Dataset entries
•••••
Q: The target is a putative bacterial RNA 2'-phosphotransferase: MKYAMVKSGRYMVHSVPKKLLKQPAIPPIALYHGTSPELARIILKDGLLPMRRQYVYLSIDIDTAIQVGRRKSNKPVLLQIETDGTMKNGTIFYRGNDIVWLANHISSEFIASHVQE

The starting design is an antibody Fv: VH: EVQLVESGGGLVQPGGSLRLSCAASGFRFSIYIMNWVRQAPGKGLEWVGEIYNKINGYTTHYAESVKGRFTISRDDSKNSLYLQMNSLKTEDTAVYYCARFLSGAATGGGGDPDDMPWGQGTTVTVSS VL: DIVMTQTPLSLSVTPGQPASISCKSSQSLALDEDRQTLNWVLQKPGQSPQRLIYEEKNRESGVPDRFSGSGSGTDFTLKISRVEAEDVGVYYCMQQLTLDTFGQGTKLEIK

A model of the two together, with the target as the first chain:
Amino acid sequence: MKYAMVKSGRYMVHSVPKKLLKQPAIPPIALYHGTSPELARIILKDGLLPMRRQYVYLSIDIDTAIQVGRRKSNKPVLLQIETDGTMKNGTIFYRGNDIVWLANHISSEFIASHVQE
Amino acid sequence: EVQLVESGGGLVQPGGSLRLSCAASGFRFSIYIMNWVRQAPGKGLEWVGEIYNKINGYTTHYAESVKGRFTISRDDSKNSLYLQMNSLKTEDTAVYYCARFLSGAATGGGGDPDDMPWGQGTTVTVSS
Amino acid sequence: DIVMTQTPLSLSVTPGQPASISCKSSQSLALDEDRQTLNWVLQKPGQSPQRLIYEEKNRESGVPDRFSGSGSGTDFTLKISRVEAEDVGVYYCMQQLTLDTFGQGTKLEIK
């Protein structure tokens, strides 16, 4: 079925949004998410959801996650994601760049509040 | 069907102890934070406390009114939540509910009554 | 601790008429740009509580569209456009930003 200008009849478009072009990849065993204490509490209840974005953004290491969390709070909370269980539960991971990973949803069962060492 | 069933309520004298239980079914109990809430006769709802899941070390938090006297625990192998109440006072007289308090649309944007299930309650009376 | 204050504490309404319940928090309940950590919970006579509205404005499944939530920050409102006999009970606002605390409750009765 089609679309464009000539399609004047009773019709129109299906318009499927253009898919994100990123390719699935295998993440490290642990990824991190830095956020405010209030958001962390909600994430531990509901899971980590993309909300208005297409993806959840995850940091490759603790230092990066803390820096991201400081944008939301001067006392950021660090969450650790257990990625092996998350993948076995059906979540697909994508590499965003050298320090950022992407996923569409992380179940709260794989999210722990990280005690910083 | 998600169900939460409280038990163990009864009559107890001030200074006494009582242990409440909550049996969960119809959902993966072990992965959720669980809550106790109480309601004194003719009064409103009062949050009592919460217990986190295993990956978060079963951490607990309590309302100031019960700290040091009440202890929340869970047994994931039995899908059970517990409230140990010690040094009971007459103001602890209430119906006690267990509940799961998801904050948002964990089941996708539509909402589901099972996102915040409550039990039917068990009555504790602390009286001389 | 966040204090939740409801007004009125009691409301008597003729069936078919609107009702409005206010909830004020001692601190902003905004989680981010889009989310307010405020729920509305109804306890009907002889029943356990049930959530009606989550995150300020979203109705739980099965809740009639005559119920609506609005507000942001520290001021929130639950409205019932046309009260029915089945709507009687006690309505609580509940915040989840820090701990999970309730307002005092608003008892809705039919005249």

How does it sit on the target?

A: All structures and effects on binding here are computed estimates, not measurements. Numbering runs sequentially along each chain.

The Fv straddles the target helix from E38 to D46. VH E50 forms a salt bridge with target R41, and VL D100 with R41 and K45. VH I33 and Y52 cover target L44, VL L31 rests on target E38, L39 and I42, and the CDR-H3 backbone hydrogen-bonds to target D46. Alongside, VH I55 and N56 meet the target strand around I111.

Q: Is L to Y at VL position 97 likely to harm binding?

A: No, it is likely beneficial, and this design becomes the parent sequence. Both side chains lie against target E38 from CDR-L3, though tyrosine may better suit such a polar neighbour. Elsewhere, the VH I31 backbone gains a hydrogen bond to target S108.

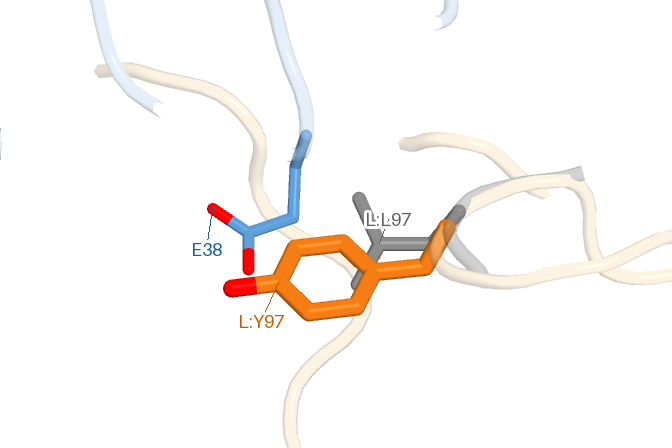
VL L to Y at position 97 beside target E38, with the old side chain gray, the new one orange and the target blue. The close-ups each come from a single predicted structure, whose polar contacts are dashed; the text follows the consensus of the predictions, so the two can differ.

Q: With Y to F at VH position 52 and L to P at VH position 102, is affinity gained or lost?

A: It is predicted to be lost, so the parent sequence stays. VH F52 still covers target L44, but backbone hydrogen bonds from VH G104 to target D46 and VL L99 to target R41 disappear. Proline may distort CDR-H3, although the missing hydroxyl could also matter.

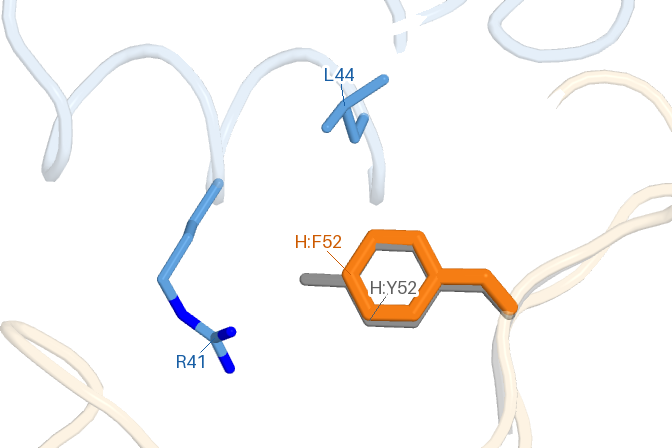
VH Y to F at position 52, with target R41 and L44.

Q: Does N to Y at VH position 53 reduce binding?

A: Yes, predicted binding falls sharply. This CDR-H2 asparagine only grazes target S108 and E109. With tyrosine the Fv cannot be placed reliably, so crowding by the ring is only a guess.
•••••
### THE PROBLEM
Among the entries, copy every line containing the word "MKYAMVKSGRYMVHSVPKKLLKQPAIPPIALYHGTSPELARIILKDGLLPMRRQYVYLSIDIDTAIQVGRRKSNKPVLLQIETDGTMKNGTIFYRGNDIVWLANHISSEFIASHVQE".

### ANSWER
Q: The target is a putative bacterial RNA 2'-phosphotransferase: MKYAMVKSGRYMVHSVPKKLLKQPAIPPIALYHGTSPELARIILKDGLLPMRRQYVYLSIDIDTAIQVGRRKSNKPVLLQIETDGTMKNGTIFYRGNDIVWLANHISSEFIASHVQE
Amino acid sequence: MKYAMVKSGRYMVHSVPKKLLKQPAIPPIALYHGTSPELARIILKDGLLPMRRQYVYLSIDIDTAIQVGRRKSNKPVLLQIETDGTMKNGTIFYRGNDIVWLANHISSEFIASHVQE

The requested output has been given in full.